Every time the region faces a problem it is described as an “Arab issue.” We witness interference in the region from around the globe, yet when chaos erupts, the blame is placed on the leading Arab countries whose initiatives and proposals were sabotaged. This is the case, for example, with the Israeli-Palestinian peace process; the Arab Peace Initiative was destroyed by Iran, with the help of Hamas. It is the case in Lebanon, where all solutions are blocked by the hegemonic views in Tehran. And now it is also the case with the interference of Turkey in Libya.
These “meddling powers” benefit from divisions and so have stirred up these regional disagreements. Therefore the main difficulty in building a regional alliance is that it demands a full alignment of the interests of each participant, and full agreement on proposed solutions to problems.

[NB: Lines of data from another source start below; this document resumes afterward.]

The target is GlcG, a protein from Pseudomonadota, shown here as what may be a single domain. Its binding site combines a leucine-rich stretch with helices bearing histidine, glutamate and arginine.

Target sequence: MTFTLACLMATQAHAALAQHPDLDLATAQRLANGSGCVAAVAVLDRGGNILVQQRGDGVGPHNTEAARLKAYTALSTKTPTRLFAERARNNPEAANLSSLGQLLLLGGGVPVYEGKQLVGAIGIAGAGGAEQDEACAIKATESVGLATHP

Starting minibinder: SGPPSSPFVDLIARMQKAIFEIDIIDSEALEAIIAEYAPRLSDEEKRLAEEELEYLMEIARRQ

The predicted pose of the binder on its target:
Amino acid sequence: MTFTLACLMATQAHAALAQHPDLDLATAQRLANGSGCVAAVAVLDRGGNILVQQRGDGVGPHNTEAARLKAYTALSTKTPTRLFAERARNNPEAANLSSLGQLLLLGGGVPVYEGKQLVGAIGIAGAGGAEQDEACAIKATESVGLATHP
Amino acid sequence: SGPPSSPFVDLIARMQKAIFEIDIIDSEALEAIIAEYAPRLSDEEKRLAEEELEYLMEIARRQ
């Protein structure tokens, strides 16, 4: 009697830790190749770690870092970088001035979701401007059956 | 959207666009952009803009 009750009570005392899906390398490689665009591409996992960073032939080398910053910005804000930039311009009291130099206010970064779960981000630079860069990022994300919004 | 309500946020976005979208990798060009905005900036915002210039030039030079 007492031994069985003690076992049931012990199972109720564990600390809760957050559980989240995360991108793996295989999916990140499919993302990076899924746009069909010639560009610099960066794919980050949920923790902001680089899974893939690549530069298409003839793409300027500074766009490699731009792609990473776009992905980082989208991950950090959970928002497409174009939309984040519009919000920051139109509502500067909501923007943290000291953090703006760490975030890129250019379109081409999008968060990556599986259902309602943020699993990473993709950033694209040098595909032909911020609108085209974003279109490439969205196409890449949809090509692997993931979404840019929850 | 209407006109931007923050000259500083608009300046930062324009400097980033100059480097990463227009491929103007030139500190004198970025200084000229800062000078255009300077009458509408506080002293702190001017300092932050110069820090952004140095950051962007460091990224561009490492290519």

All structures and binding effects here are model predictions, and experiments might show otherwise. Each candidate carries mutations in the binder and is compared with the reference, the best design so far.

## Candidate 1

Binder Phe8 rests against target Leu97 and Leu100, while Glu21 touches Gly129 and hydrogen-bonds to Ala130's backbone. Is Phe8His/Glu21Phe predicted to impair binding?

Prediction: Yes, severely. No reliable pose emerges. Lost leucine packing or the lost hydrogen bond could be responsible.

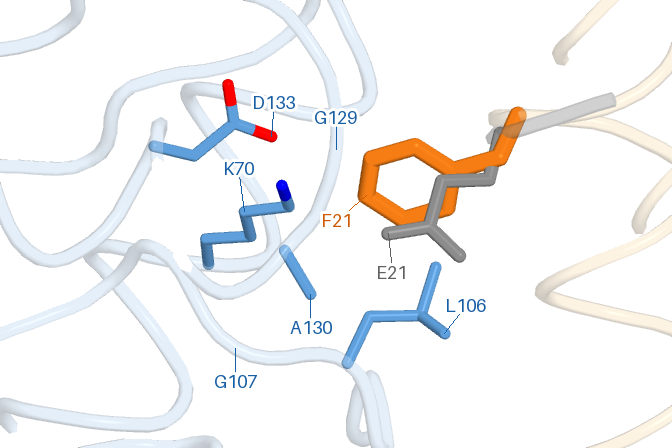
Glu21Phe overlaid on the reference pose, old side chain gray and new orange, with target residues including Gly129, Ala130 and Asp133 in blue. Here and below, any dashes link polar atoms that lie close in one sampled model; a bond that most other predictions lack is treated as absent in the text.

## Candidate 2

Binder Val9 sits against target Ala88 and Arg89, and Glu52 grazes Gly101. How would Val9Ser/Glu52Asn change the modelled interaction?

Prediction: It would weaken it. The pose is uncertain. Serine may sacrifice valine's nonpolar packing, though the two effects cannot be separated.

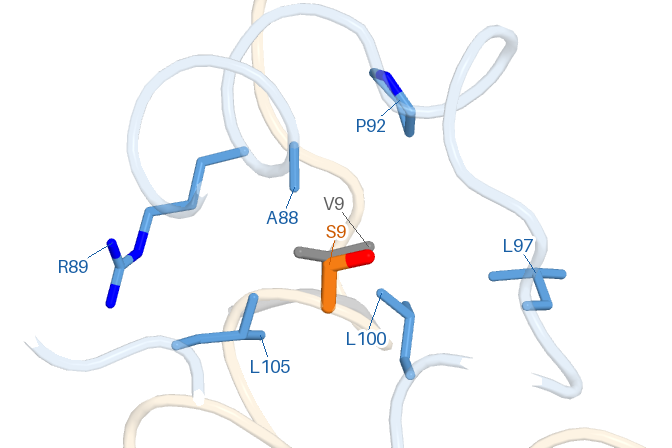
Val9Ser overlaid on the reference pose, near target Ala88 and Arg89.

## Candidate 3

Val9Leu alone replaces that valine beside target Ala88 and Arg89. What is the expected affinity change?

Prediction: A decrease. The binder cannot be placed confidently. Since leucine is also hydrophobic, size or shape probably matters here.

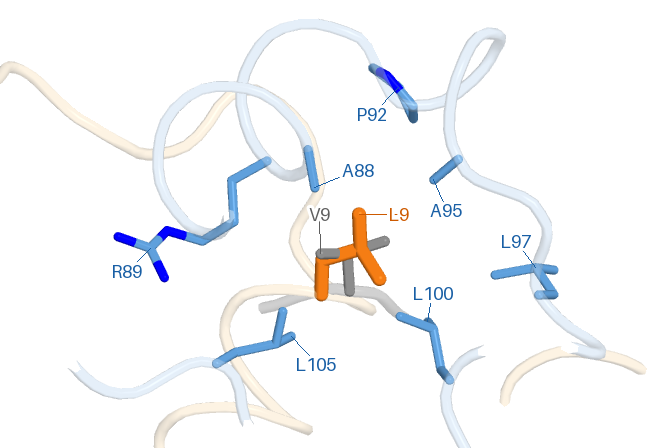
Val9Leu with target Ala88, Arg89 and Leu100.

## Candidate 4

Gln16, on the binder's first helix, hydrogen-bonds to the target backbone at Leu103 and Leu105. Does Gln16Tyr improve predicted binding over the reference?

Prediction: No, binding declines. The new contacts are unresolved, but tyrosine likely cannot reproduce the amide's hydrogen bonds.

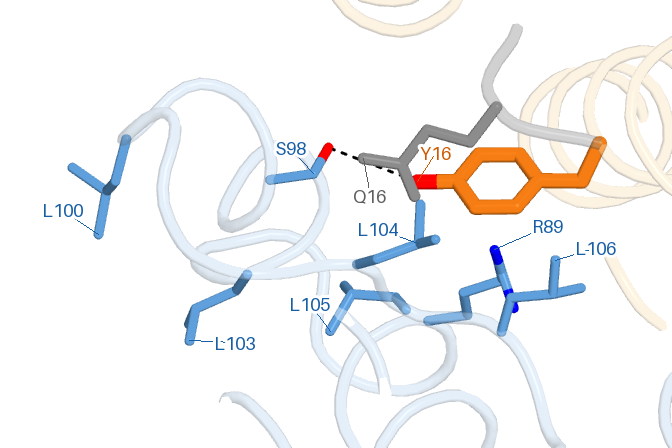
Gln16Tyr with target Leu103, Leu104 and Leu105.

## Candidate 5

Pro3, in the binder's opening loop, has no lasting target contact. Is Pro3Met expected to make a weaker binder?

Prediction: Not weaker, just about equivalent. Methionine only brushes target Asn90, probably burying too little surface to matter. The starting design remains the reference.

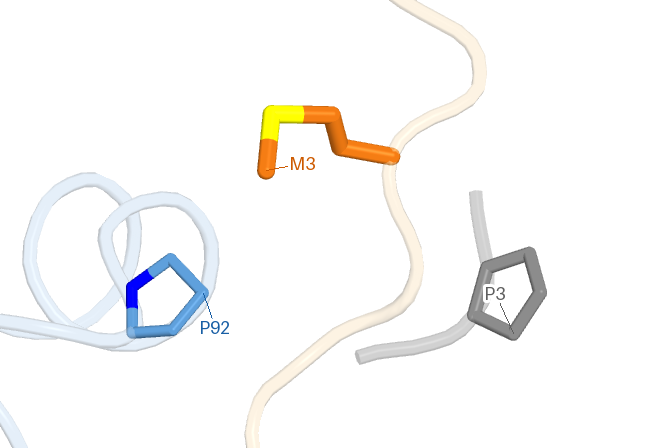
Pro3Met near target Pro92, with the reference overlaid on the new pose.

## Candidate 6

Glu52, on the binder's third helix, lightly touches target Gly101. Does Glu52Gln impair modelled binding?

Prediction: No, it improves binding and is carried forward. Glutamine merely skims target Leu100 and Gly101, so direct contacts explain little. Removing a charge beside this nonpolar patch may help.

We can see this friction in existing international organizations, such as the EU and NATO. They are facing similar problems because increasingly their members cannot agree on common policies, which leaves the door open for others to act and take advantage of the discord.
An analyst recently suggested that Turkey and Iran have lost trust in the Arab world and other international powers, such as Europe, the US and even China, and that this explains their behavior. I disagree with his view because I believe these countries have chosen to follow a path of hegemony hidden within a sectarian ideological vision. They have chosen a negative strategy of interference in the affairs of other nations rather than promoting positive bilateral relationship building.
Despite many approaches from the US and Arab nations, both of these countries have consistently rejected appeasement and maintained their focus on hegemony. It has been a constant choice despite repeated calls for de-escalation. The main reason for this, in my view, is the absence of a strong regional deterrence force, which is what the infrastructure I described would create. Yet, any alliance should have broader goals and a greater vision, as we cannot build a brighter future only by stating what we stand against. We need to say what we stand for and what we want to build and protect.
A Greater Middle East alliance should offer a strong framework that creates strong opportunities for cultural exchanges, trade and cross-border investments. Only by creating these links and protecting them will we transform this region for the better.
• Khaled Abou Zahr is CEO of Eurabia, a media and tech company. He is also the editor of Al-Watan Al-Arabi.